Mosdos has placed three bids in five years on the building, according to executive director Rabbi Baruch Chaim Manies. Of the most recent bid for $550,000, he said, "Basically we're the highest bid."

CH-UH Superintendent Douglas Heuer said last week the school board rejected Mosdos's first bid in 2007. Its other bids have been unsolicited, Heuer said, as the property is not for sale. The school board recently renewed conversation on leasing the property, he said.

Heuer retracted his initial comment that the city offered Mosdos a $250,000 grant to renovate its current property.

Kelley confirmed the city has not offered Mosdos a grant and questioned whether the city could do that. He said the Millikin building is in need of repair, "but it would be a wonderful site for something to happen there. It really needs someone to give it life and character."

"Many other communities like Oak Park, Mich., have found a way to take unneeded school properties and give or sell them to Jewish schools," said Akiva Feinstein, a Mosdos parent who writes for the Orthodox community's Local Jewish News website. "It's a beautiful example of a partnership between the school system and Jewish community.

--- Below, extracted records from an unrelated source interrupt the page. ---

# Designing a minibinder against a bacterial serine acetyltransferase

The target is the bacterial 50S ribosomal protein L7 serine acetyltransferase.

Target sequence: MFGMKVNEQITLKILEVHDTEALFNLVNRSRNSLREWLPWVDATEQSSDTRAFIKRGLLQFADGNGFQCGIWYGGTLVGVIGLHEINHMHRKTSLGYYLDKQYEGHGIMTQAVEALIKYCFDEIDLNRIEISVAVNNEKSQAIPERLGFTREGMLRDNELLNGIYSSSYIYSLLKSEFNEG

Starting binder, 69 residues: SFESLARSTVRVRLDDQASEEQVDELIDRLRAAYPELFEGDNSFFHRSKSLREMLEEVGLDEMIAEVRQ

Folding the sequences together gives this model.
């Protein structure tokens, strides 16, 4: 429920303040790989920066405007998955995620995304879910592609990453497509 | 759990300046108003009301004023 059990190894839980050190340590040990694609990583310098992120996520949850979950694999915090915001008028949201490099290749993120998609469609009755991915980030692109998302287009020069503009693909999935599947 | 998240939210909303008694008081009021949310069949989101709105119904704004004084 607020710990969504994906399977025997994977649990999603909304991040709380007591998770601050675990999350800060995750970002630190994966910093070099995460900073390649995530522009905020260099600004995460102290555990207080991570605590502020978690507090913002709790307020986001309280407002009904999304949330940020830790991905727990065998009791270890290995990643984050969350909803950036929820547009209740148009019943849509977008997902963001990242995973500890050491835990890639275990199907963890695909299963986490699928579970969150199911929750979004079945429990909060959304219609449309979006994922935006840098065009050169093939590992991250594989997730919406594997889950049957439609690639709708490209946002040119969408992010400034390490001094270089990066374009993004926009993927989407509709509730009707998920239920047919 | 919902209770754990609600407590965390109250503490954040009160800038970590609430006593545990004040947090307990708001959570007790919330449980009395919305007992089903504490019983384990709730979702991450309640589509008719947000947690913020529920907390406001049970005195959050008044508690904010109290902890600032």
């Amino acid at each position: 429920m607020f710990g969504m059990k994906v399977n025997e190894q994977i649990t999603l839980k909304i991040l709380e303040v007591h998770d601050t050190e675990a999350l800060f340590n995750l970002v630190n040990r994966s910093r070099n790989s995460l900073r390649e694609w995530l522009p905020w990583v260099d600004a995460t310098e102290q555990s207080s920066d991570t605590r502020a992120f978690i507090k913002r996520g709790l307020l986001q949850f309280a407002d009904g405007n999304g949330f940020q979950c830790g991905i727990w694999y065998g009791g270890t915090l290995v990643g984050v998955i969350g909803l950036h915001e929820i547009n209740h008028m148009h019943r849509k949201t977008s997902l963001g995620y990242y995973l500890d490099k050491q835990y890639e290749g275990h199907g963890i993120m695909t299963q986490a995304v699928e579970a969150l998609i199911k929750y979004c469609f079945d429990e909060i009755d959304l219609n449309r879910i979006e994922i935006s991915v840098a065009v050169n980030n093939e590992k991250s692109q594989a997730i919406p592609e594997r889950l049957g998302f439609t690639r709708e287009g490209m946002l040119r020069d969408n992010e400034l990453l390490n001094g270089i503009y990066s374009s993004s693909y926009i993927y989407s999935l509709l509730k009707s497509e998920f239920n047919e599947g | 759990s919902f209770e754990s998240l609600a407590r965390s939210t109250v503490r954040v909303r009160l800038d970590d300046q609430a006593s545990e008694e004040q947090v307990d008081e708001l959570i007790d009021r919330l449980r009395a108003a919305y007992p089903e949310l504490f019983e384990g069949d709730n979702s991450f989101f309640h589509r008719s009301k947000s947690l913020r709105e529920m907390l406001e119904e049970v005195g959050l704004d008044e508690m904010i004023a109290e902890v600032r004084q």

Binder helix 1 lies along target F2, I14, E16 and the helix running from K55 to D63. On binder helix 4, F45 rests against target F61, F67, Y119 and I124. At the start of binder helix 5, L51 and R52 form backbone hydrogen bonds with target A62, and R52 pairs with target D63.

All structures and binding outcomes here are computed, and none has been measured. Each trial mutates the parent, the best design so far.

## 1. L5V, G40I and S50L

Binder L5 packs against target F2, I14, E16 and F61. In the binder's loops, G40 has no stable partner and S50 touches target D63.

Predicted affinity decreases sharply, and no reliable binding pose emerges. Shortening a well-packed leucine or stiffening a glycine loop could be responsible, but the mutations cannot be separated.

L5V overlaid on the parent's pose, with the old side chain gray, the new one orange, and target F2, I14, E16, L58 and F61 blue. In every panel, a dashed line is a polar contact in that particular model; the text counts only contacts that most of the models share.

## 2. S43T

"Mosdos is not asking for a gift," added Feinstein, who was among those who addressed the school board.

Jessica Cohen, who lives a few blocks from Millikin, also voiced support for the sale to Mosdos. Cohen is director of grants and foundation relations for Breakthrough Charter Schools, which she said purchased four school buildings from the Cleveland Metropolitan School District.

"We purchased the four buildings for $1.5 million but are spending another $2.5 million total in renovations and improvements to enhance the value and quality of the school buildings and property," Cohen said. "It has done wonders for the community to continue to have these buildings for educational purposes."

The school board also heard comments opposing Millikin's use as a call center, another possibility for the building, as reported by Local Jewish News.

Mosdos's boys' division for preschool through eighth grade is currently housed in the former Warrensville Center Synagogue. Its girls' division for preschool-grade 12 is on South Taylor Road in Cleveland Heights.

The Millikin School offers more space than the boys' facility and an outdoor play area, and it is closer to many Mosdos families' residences, Manies said.